* _WORK TO COMPLETE_
From the data below, please reproduce exactly everything from the line that contains "The target is" down to the line that contains "This is the", with both ends included.

* _RECORDS SUPPLIED_

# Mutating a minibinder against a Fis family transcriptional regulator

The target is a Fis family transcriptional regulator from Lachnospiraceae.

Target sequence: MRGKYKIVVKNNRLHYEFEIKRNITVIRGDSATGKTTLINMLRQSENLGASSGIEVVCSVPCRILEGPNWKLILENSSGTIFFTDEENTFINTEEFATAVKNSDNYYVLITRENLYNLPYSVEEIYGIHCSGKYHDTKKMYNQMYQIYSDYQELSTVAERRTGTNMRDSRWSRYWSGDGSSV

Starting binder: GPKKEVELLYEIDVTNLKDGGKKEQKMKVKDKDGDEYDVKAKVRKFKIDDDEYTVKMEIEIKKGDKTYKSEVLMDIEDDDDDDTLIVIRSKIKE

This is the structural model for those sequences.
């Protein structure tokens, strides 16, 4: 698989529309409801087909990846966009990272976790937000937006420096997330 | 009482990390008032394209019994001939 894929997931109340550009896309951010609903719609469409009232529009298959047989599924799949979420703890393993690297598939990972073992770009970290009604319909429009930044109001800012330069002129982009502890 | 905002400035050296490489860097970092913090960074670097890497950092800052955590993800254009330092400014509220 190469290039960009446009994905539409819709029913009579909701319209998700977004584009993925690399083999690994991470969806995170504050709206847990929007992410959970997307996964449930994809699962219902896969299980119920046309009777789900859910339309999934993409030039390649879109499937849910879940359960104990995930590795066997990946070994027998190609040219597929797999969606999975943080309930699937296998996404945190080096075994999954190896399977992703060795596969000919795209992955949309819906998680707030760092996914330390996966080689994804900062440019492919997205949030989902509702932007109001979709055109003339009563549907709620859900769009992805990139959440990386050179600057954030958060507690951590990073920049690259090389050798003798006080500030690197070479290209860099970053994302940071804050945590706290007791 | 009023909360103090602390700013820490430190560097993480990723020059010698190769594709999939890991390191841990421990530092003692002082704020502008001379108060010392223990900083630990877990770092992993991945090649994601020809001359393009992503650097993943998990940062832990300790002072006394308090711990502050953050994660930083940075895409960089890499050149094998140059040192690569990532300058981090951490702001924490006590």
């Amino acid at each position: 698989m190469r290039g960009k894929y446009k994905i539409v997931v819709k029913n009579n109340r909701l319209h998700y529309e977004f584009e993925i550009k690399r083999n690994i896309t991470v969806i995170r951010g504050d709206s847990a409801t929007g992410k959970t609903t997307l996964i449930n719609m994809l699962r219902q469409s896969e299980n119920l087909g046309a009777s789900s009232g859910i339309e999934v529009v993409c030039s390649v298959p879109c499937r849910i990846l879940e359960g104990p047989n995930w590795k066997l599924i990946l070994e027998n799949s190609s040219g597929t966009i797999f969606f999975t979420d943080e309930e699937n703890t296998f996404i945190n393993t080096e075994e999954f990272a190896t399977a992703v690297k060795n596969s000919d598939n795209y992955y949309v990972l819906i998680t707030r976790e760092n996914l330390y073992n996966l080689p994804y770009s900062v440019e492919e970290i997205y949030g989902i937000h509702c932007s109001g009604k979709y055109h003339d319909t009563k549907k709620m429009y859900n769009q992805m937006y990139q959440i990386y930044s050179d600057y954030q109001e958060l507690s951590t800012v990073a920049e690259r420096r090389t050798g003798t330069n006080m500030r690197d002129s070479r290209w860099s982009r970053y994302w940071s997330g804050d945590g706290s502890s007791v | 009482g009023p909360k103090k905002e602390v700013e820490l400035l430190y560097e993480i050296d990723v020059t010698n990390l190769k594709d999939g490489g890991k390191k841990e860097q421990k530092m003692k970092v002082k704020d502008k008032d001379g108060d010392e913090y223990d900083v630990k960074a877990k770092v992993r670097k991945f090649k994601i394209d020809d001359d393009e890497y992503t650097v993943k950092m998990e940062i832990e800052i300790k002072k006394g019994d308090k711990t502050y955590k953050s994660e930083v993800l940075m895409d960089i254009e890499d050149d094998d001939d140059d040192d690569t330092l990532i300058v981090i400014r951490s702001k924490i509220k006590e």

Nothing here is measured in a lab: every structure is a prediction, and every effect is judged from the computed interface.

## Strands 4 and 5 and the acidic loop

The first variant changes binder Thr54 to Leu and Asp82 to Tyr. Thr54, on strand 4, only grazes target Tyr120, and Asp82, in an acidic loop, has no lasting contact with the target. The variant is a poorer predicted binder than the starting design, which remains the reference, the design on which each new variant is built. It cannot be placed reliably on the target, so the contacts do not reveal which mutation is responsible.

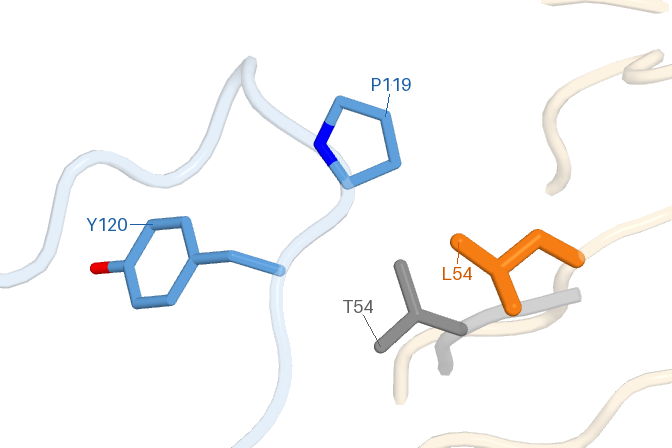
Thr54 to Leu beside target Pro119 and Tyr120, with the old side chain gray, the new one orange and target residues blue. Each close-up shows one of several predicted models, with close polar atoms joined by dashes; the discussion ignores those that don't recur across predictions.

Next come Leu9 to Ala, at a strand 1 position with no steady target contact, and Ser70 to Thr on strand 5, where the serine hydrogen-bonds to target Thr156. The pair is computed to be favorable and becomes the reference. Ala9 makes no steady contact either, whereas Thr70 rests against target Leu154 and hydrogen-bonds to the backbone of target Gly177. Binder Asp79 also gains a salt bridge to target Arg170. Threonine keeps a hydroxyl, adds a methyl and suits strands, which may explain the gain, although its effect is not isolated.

* _TASK OUTPUT_
The target is a Fis family transcriptional regulator from Lachnospiraceae.

Target sequence: MRGKYKIVVKNNRLHYEFEIKRNITVIRGDSATGKTTLINMLRQSENLGASSGIEVVCSVPCRILEGPNWKLILENSSGTIFFTDEENTFINTEEFATAVKNSDNYYVLITRENLYNLPYSVEEIYGIHCSGKYHDTKKMYNQMYQIYSDYQELSTVAERRTGTNMRDSRWSRYWSGDGSSV

Starting binder: GPKKEVELLYEIDVTNLKDGGKKEQKMKVKDKDGDEYDVKAKVRKFKIDDDEYTVKMEIEIKKGDKTYKSEVLMDIEDDDDDDTLIVIRSKIKE

This is the structural model for those sequences.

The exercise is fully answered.